Dès le milieu du mois de mars, le gouvernement a annoncé l’octroi d’un délai supplémentaire d’un mois pour le paiement des factures d’électricité et de gaz. Fin mars, le gouvernement a indiqué que ce délai pourrait être étendu par les compagnies d’énergie, ce qu’elles ont annoncé fin avril avec une extension à deux mois. Certaines collectivités, comme Tokyo, ont par ailleurs étendu la mesure aux factures d’eau. Les mesures générales de soutien économique aux particuliers et PME (prime exceptionnelle pour tous les particuliers, subventions pour les PME, etc.) devraient également permettre, in fine, le paiement des factures d’énergie.
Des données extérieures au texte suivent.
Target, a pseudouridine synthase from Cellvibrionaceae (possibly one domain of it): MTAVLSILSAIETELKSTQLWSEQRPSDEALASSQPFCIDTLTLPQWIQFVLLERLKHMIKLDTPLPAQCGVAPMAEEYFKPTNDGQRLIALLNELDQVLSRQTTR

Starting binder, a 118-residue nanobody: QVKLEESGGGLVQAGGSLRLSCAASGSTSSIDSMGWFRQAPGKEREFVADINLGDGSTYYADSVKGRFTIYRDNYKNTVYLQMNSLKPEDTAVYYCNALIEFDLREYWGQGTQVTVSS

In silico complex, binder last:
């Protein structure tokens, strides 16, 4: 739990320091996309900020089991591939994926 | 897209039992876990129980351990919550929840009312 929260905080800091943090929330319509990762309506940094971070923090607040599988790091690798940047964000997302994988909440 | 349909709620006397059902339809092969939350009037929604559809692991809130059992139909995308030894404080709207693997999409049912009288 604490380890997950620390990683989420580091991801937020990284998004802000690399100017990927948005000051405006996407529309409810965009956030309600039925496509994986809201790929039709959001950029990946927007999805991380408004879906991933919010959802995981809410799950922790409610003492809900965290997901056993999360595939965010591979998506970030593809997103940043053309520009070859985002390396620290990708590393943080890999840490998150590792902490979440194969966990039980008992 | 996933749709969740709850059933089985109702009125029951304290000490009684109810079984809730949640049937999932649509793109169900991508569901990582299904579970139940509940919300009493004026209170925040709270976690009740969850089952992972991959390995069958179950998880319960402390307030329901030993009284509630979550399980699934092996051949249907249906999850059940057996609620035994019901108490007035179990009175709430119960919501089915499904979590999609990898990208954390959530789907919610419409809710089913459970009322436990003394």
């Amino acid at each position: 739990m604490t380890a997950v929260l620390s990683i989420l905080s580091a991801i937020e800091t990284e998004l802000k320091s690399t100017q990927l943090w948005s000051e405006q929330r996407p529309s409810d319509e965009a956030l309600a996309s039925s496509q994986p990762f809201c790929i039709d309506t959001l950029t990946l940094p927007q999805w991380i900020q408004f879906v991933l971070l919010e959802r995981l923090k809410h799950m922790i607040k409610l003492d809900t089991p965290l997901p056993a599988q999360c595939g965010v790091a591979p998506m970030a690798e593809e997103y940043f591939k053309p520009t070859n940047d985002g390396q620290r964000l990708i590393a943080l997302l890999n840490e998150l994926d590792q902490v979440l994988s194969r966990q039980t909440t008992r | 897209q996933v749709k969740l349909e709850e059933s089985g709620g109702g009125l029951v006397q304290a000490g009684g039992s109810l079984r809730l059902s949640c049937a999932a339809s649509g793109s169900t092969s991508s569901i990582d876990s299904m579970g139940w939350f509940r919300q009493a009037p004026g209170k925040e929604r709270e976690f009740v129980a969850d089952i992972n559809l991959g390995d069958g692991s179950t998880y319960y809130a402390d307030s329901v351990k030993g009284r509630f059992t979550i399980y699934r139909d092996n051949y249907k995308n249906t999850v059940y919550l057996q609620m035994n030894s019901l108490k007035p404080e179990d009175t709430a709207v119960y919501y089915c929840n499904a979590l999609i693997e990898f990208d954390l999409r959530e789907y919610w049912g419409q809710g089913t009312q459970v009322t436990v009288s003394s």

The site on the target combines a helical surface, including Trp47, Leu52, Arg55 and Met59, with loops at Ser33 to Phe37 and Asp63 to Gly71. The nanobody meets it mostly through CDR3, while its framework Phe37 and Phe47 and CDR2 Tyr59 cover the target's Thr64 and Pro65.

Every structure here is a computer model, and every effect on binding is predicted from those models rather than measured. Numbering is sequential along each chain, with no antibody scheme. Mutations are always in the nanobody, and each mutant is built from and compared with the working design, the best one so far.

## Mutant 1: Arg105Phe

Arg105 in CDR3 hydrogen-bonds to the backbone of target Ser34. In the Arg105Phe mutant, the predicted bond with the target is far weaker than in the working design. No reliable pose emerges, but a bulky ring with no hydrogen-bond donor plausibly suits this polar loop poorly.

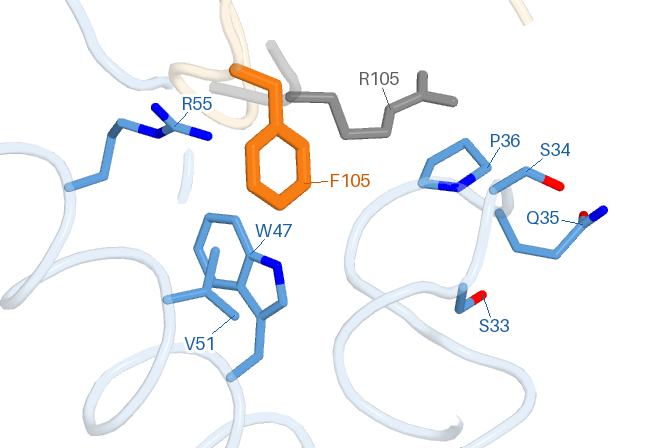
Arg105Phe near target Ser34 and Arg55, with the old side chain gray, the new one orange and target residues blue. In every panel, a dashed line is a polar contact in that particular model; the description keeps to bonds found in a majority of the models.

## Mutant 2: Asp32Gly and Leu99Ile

A plus long terme, une évolution possible de la politique énergétique japonaise, objet de critiques

Sur le plus long terme, se pose la question de l’impact de cette crise sur la politique énergétique du Japon. Suite à la publication fin mars 2020 d’une contribution nationale à l’Accord de Paris très critiquée, le pays est attendu en 2021 sur la révision annoncée de son mix énergétique ciblé pour 2030, actuellement composé à 76% d’énergies fossiles, dont 25% de charbon. La baisse du coût du pétrole pourrait rendre plus difficile l’augmentation de la part des énergies décarbonées.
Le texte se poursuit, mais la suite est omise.